Porter Novelli also ensured that, where appropriate, communications materials were translated into the company’s official languages: Chinese (simplified and traditional), English, French, French-Canadian, German, Korean, Japanese and Spanish.

@hp redesign

It was particularly important that the design of the @hp home page represent the breadth of content and functionality available in the broader intranet, yet maintain a look and feel that protected users from being overwhelmed by information. In 2005, Porter Novelli worked with HP to execute a far-reaching redesign project.

“Much time was spent working with HP’s internal communications teams its IT group to make sure that there was an appropriate balance between aesthetic execution and the strategic imperatives that were outlined at the beginning of the project,” said Marcos Rivera, vice president of interactive services at Porter Novelli.

Porter Novelli provided a design that was a variation of the “One Voice” standards selected by the @hp team as the design direction for the entire portal. Porter Novelli worked closely with the development team at HP to make sure that all of the nuances of the design were represented in the execution of the home page development.

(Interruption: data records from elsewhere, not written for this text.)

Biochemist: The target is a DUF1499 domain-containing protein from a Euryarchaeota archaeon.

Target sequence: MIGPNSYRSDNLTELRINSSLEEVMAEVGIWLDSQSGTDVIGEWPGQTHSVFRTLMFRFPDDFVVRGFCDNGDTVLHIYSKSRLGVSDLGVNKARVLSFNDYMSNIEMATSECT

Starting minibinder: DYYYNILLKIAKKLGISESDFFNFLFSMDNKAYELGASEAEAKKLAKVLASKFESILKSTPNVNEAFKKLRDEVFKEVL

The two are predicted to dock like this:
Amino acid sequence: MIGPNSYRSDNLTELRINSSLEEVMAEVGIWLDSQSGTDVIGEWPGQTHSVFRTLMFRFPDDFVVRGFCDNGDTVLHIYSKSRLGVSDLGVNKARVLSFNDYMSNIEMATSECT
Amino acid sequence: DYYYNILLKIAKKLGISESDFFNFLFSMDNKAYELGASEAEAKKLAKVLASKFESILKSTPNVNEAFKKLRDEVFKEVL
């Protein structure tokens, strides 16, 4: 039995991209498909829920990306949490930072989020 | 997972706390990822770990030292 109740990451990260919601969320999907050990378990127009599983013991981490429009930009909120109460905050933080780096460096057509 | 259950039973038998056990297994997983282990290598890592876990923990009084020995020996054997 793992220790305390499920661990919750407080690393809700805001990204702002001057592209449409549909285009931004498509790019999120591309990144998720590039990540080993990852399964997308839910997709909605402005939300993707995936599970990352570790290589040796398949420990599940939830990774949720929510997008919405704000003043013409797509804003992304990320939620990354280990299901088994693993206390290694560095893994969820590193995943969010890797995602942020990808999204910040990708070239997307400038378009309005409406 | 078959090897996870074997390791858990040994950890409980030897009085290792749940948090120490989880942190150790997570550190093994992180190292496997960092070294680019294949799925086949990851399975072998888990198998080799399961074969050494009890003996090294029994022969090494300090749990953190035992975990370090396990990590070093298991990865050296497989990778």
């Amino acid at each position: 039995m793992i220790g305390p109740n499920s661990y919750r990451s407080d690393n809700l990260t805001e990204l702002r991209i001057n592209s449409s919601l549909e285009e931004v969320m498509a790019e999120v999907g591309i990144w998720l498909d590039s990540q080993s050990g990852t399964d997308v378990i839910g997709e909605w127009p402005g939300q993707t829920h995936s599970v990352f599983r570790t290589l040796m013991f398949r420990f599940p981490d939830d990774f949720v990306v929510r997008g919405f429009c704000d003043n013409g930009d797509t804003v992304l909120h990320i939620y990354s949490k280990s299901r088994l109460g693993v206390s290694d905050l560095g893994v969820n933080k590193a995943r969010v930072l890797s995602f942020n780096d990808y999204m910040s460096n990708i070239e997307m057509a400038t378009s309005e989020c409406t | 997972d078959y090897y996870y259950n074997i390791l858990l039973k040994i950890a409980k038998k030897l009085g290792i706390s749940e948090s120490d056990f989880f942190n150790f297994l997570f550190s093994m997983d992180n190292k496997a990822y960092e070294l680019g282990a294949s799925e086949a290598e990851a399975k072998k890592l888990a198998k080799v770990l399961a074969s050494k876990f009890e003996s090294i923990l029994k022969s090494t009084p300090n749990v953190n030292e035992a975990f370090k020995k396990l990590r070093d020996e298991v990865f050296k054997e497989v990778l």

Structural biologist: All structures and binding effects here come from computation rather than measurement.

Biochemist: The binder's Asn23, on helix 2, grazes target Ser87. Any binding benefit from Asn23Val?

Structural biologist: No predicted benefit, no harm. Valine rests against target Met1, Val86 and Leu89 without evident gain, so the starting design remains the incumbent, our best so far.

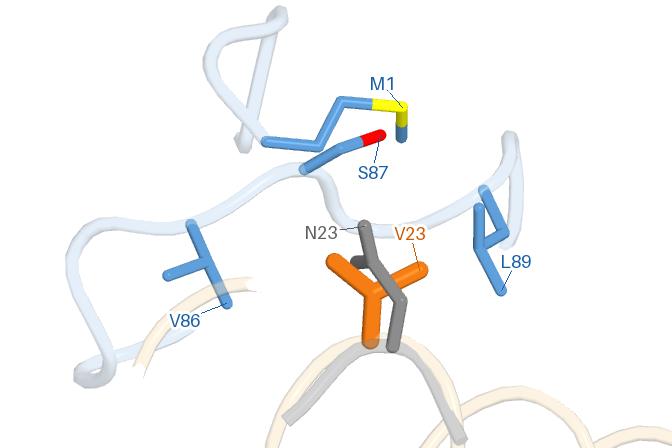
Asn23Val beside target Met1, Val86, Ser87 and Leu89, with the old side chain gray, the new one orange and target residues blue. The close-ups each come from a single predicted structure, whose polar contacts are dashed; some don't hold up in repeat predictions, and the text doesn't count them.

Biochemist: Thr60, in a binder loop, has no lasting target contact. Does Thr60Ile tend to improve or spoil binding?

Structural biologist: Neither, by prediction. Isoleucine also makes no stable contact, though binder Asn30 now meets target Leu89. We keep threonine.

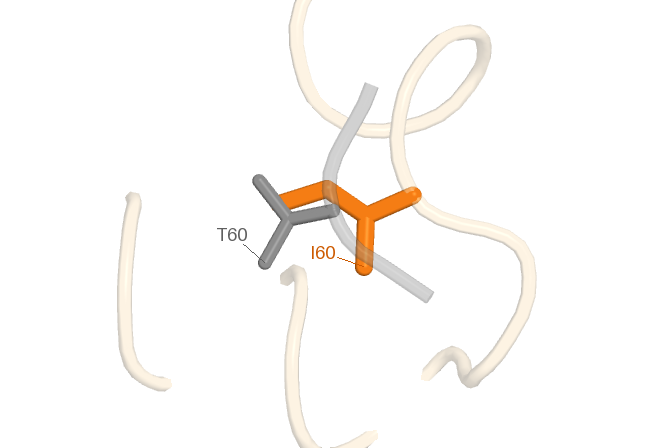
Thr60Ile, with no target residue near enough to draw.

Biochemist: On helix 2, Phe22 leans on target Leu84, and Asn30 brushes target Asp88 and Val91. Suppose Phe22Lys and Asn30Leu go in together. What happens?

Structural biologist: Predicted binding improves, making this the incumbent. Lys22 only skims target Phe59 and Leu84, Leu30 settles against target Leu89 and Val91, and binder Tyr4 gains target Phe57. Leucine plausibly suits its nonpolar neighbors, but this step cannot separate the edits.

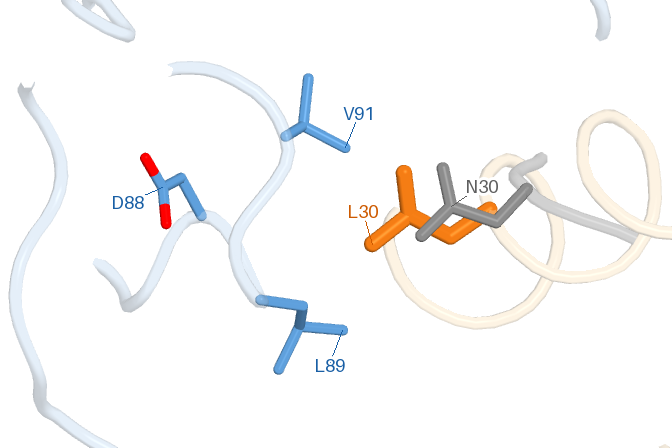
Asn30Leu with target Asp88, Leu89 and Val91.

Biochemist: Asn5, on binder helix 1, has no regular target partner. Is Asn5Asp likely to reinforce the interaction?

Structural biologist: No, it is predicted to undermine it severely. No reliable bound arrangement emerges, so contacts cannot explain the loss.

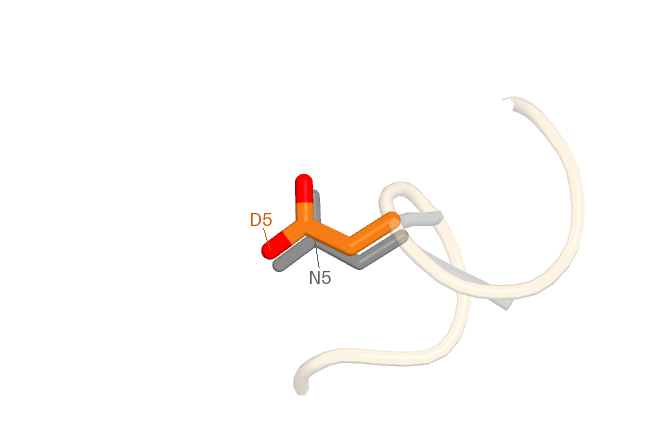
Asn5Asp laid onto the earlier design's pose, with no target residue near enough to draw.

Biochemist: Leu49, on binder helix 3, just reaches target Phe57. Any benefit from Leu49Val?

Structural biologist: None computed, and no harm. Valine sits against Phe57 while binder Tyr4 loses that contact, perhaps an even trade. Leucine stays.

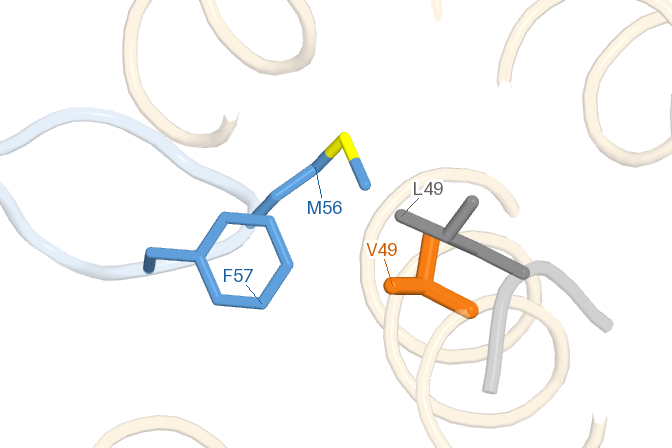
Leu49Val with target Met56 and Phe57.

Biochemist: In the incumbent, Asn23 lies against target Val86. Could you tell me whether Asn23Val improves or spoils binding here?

Recognizing that the adoption of a new intranet page required enormous behavioral change throughout the program, Porter Novelli also executed an extensive communications plan to support the launch, including tiered communications and a full suite of online and offline initiatives designed to reassure and educate employees as to the necessity and rectitude of the transformation.

Research and Measurement

Regular research initiatives, developed and executed by Porter Novelli in partnership with HP, have been key to the success of the program. Employee surveys – conducted via email or through links on relevant intranet pages – have served three main purposes:

  1. To provide insights into communications gaps: those areas in which employees’ perceptions of the intranet are not aligned with actual intranet performance; these findings guide the direction of internal communications resources.
  2. To identify employees’ preferred methods of communication and areas in which the intranet itself could be strengthened.
  3. To measure the extent to which Porter Novelli’s internal communications program succeeded in narrowing the communications gap and changed employee behavior and attitudes towards the intranet. These surveys have demonstrated, over time, a consistent increase in the frequency and depth of employee intranet use, as well as a narrowing of the gap between perceptions of the intranet and its capabilities.

Ultimately, this ensured that the intranet was the first place employees would go in order to learn about corporate performance and strategy, corporate and social responsibility programs, sales data and the latest product information.

Lessons Learned

An intranet can be a powerful tool, particularly for companies whose workforces are distributed across multiple facilities, geographies or time zones. Offering 24/7 availability of information and a consistent platform for the delivery of key company information and applications, a well-designed employee portal can simplify workflow, improve productivity and facilitate the sharing of knowledge and best practices. At least, it can if employees use it.

-- Peter Eschbach is a senior vice president at Porter Novelli. Jeremy Morgan is an account manager at the agency.